At Noida extension (different area), land acquisition protests and recent SC
directive to return land to farmers (although not related to JP group) might
impact sales. While RE stocks have lately seen relief rallies, interest rates would
need to show signs of peaking before sustained rally. We cut JPA parent RE
booking value estimates by 8% / 15% for FY12 / 13.
Power issues: JPA’s IPP subsidiary JPVL, has commissioned 2X250MW units
of 1000MW Karcham Wangtoo so far, and is selling power on short-term basis.

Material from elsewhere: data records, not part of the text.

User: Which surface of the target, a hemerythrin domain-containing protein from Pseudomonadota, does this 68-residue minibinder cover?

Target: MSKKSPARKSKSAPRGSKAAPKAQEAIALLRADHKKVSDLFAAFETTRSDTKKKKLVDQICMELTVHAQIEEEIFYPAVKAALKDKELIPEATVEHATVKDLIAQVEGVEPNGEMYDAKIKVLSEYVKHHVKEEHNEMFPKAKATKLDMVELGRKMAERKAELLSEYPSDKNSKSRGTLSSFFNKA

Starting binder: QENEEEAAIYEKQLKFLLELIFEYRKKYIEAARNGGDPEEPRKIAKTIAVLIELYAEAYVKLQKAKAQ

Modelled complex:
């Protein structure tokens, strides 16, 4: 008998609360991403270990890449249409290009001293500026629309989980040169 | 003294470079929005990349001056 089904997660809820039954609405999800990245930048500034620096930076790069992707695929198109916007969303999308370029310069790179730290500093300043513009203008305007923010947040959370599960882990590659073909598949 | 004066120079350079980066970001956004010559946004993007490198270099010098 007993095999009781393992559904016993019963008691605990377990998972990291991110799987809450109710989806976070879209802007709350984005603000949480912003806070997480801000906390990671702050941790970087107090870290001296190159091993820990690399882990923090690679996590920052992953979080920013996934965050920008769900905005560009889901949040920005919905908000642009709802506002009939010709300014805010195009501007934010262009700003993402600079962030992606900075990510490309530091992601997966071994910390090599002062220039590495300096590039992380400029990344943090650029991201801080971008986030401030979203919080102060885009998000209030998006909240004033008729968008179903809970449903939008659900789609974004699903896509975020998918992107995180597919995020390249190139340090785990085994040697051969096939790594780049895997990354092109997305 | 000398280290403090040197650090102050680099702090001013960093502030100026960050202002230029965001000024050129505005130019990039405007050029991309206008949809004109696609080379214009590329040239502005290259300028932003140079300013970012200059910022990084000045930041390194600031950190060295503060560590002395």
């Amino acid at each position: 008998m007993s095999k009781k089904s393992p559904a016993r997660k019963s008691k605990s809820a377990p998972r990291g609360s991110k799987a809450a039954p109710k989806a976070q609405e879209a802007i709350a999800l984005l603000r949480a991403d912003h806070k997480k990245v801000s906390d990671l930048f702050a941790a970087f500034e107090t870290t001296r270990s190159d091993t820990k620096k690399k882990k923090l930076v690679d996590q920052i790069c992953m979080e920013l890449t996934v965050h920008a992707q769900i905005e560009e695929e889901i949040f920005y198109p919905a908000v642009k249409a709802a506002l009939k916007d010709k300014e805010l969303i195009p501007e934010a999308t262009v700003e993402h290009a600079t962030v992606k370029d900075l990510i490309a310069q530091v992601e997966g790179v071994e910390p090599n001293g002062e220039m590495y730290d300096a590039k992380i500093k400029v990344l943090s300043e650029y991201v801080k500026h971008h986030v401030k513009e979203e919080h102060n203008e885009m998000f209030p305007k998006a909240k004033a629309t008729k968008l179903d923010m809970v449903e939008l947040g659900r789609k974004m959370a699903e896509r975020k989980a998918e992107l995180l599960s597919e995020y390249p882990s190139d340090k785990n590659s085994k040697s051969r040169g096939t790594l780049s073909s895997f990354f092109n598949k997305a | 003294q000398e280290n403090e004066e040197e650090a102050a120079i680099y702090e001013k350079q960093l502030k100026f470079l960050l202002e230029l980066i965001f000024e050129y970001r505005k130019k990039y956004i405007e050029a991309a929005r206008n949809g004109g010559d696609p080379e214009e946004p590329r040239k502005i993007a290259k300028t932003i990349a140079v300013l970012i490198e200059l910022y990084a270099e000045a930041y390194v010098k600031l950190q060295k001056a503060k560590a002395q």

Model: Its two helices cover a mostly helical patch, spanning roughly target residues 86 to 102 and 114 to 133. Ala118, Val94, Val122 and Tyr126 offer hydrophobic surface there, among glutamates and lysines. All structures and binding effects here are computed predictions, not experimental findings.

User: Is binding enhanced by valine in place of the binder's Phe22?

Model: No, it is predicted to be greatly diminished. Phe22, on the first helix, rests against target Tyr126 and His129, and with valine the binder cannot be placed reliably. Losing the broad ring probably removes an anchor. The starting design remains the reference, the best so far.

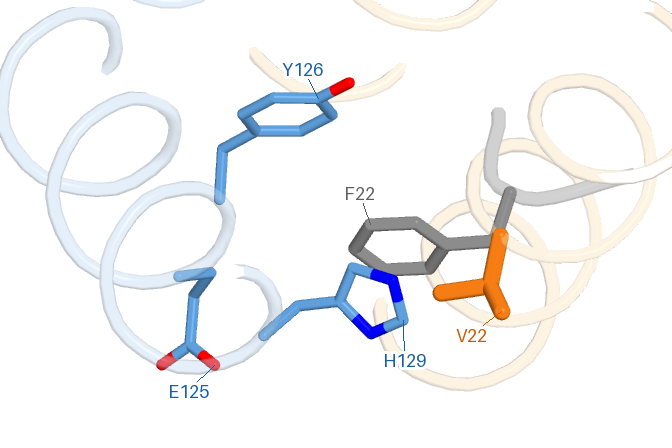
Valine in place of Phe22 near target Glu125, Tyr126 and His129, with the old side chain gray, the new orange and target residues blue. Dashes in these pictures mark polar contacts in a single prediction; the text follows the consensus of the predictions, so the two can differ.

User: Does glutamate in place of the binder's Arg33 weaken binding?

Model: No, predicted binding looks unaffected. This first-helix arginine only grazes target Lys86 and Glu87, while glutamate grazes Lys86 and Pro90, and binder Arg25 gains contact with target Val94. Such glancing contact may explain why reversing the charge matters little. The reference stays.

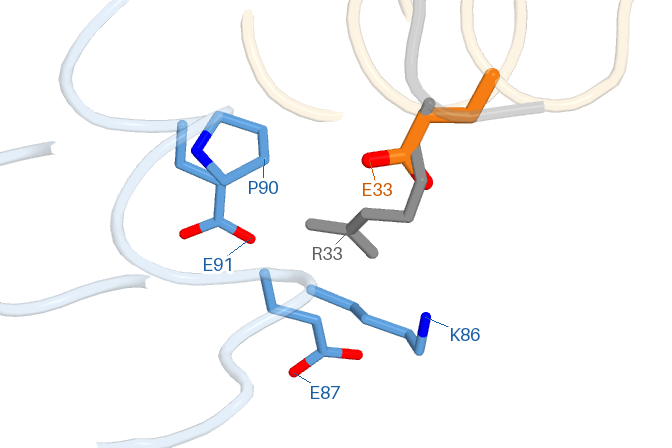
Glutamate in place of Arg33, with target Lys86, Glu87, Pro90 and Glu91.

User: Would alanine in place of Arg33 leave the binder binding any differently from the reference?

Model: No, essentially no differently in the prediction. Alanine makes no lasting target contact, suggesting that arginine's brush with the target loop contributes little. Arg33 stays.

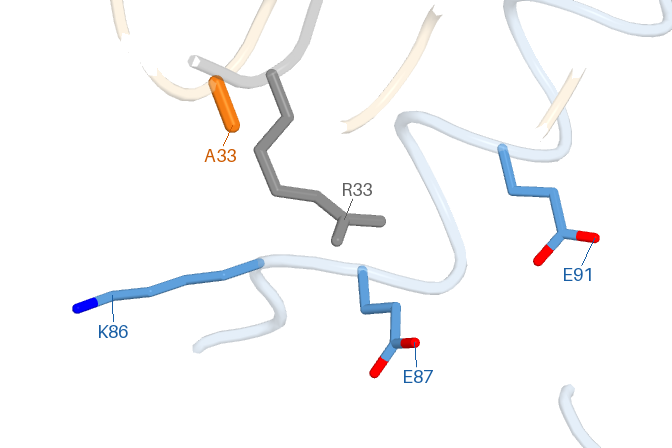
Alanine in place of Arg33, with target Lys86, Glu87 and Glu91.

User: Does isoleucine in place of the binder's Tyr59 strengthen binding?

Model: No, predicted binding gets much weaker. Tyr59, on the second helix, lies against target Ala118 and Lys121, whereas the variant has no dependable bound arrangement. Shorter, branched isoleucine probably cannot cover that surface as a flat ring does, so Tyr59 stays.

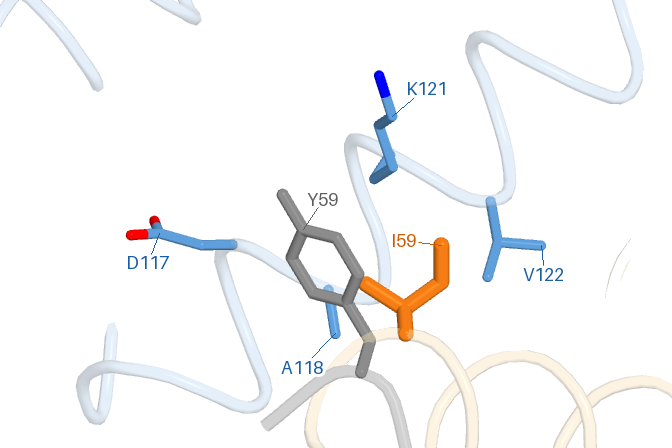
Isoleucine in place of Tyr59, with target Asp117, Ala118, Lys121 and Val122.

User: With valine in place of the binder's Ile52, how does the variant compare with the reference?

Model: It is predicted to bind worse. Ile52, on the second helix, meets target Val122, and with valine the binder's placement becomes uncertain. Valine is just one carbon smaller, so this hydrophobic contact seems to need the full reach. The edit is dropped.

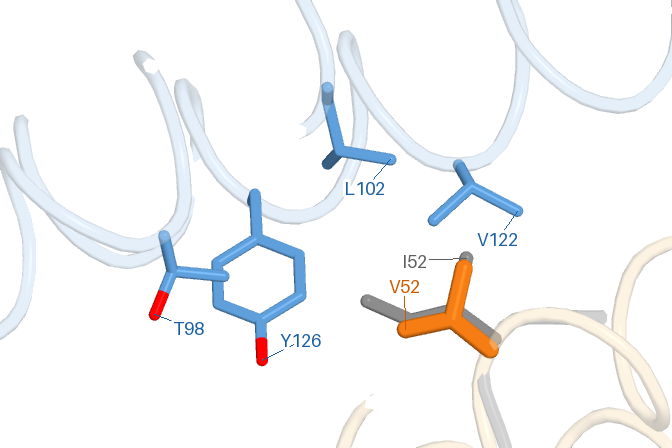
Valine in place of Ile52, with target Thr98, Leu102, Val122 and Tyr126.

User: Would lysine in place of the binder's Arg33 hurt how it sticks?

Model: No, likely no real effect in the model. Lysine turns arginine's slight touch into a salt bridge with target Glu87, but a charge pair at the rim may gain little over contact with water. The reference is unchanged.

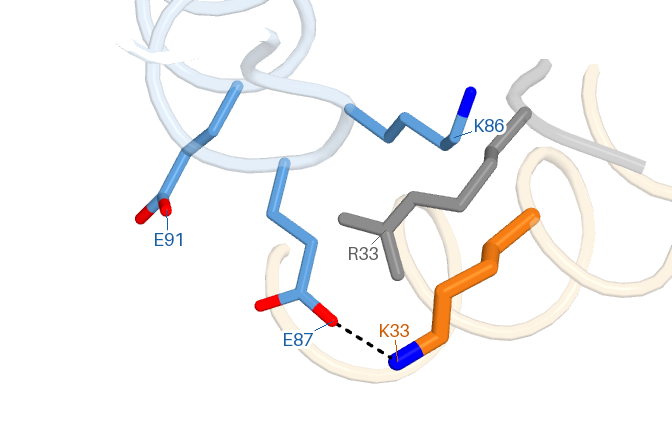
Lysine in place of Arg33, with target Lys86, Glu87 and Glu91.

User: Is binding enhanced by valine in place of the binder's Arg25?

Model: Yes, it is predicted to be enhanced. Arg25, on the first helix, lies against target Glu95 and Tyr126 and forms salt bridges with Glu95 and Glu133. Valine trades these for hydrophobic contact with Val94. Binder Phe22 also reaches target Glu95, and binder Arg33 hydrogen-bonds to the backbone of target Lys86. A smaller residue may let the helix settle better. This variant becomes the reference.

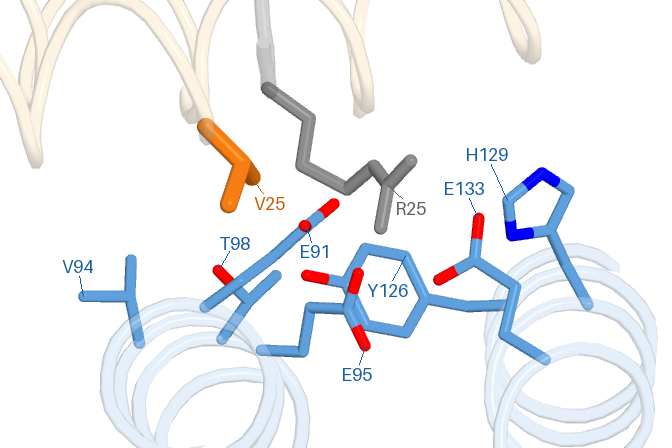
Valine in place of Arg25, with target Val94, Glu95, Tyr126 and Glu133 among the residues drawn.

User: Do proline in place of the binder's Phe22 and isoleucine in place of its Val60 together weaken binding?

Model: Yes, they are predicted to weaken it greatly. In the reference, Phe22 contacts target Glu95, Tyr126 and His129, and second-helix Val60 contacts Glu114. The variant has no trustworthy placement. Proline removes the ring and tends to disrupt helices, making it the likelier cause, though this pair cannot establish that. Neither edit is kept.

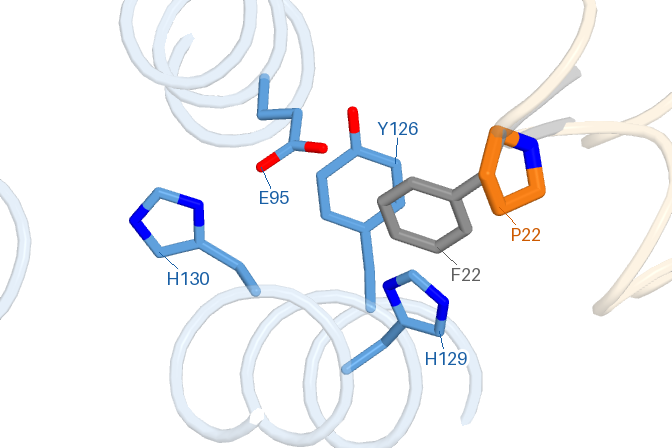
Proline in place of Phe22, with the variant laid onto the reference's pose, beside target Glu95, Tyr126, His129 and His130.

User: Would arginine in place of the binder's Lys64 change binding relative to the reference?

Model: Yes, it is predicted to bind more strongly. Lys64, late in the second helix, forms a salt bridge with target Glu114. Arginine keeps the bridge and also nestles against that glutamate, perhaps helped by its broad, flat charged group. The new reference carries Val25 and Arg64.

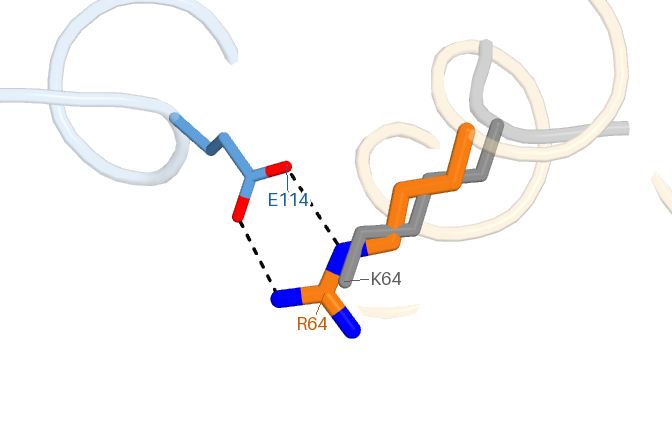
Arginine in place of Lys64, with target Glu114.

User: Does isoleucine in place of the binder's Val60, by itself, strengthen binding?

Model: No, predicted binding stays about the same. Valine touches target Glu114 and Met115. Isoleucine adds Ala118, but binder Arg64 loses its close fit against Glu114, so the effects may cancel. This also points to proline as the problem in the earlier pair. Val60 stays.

Uncertainty arises from project cost escalations (Rs71.5B vs Rs59B) not
approved. The PPA with PTC is under litigation, as tariff based on old cost is
low. In base case, we assume the revised project cost is approved and PPA:
merchant is 80:20. Downside arises from disapproval of cost escalation, while
upside could arise if the company succeeds in carving out a higher merchant
component while renegotiating the PPA.
Our new SOP-based Mar-12 PT of Rs88 is based on a) cement EV of
US$100/ton (earlier 110): this reduced our PT by Rs8 and b) For JPA-held real
estate, lower bookings and higher discount rate reduced value by Rs4. Our new
PT is still weighted towards RE (52%), followed by power (36%). Given this
skew, an improvement in real estate and power sentiment is key to stock price
revival, while a case for lower holdco discount (currently 20%) could be made
out with clarity on political outcome in state of UP and peaking of interest rates.